To calculate the long-run equilibrium output, market price, economic profits of each firm, and industry profit, we need to follow a few steps:

Step 1: Determine the industry demand and supply curves: Obtain the demand curve for the industry by summing up the individual demand curves of the firms in the market. The supply curve for the industry is derived by adding up the individual supply curves of all the firms.

Step 2: Find the intersection of the industry demand and supply curves: The equilibrium market price and quantity will be determined at the point where the industry demand and supply curves intersect.

Step 3: Determine the individual firms' output and price: In perfect competition, each firm is a price-taker, meaning that they have no market power and must accept the prevailing market price. The individual firm's output will be determined by the point where its marginal cost (MC) intersects with the market price.

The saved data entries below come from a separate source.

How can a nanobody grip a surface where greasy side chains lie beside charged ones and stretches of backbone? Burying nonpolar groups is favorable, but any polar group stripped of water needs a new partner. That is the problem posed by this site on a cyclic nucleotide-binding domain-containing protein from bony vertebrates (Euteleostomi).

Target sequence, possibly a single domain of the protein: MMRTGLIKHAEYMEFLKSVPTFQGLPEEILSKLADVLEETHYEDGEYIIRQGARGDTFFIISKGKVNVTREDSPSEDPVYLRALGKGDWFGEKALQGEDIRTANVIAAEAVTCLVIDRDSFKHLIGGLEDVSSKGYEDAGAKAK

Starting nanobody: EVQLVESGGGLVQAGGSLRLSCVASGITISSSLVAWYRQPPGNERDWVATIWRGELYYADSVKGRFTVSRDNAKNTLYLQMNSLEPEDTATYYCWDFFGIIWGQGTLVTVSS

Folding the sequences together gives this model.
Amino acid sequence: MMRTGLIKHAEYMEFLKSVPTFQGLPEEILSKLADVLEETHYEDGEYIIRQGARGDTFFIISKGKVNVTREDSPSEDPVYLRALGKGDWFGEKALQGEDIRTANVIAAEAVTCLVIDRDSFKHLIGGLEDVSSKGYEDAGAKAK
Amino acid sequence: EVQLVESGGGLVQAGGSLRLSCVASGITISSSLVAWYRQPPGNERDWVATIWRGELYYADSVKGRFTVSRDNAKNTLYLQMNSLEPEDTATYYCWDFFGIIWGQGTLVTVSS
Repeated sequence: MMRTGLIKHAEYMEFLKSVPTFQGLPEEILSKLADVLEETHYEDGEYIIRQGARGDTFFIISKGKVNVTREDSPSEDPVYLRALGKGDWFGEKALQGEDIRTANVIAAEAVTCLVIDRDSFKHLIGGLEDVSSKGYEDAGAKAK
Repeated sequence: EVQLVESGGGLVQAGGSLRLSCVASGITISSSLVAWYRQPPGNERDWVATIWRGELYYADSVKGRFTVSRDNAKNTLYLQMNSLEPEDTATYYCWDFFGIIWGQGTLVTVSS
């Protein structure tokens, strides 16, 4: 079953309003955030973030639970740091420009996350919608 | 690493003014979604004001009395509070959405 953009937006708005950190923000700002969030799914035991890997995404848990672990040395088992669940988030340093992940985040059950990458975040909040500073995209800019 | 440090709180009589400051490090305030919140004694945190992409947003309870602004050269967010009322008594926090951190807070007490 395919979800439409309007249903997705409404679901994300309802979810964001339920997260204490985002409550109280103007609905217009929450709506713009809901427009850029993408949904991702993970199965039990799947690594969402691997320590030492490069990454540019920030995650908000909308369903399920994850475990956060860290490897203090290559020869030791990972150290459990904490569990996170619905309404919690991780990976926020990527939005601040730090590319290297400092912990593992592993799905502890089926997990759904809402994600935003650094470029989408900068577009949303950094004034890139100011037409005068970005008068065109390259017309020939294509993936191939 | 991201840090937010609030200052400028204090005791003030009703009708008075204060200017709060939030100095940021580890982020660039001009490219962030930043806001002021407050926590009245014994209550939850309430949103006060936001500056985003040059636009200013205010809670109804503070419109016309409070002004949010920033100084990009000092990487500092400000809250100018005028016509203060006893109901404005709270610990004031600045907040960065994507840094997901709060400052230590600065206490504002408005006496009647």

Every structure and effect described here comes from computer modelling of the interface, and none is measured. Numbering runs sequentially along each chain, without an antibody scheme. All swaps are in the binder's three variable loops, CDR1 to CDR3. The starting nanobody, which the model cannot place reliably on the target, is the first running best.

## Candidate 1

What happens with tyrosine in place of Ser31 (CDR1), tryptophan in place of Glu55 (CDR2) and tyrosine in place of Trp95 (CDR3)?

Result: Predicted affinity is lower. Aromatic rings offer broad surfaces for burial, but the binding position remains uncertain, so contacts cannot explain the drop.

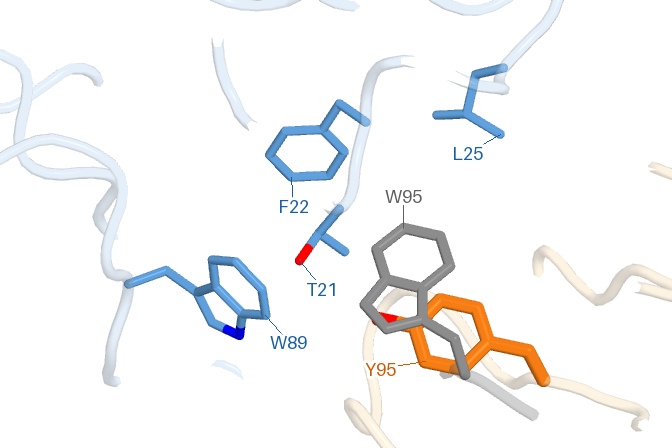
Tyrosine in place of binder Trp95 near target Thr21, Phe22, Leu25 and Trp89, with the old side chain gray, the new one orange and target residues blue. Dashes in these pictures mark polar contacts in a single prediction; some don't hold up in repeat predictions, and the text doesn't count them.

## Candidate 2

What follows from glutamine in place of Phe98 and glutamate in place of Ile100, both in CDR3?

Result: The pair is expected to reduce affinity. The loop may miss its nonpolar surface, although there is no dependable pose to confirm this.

Step 4: Assess economic profits: Economic profit is the difference between total revenue (TR) and total cost (TC). In the long run, firms will adjust their inputs and outputs until economic profits are zero. If firms are making positive economic profits, new firms will enter the market, increasing supply and driving prices down. Conversely, if firms are making losses, some firms may exit the market, reducing supply and driving prices up.

Step 5: Determine industry profit: Industry profit is calculated by multiplying the market price by the equilibrium output.

Now, let's assume we have the necessary data (demand curves, cost curves, etc.) and apply these steps to calculate the equilibrium output of each firm, market price, economic profits of each firm, and industry profit as a whole.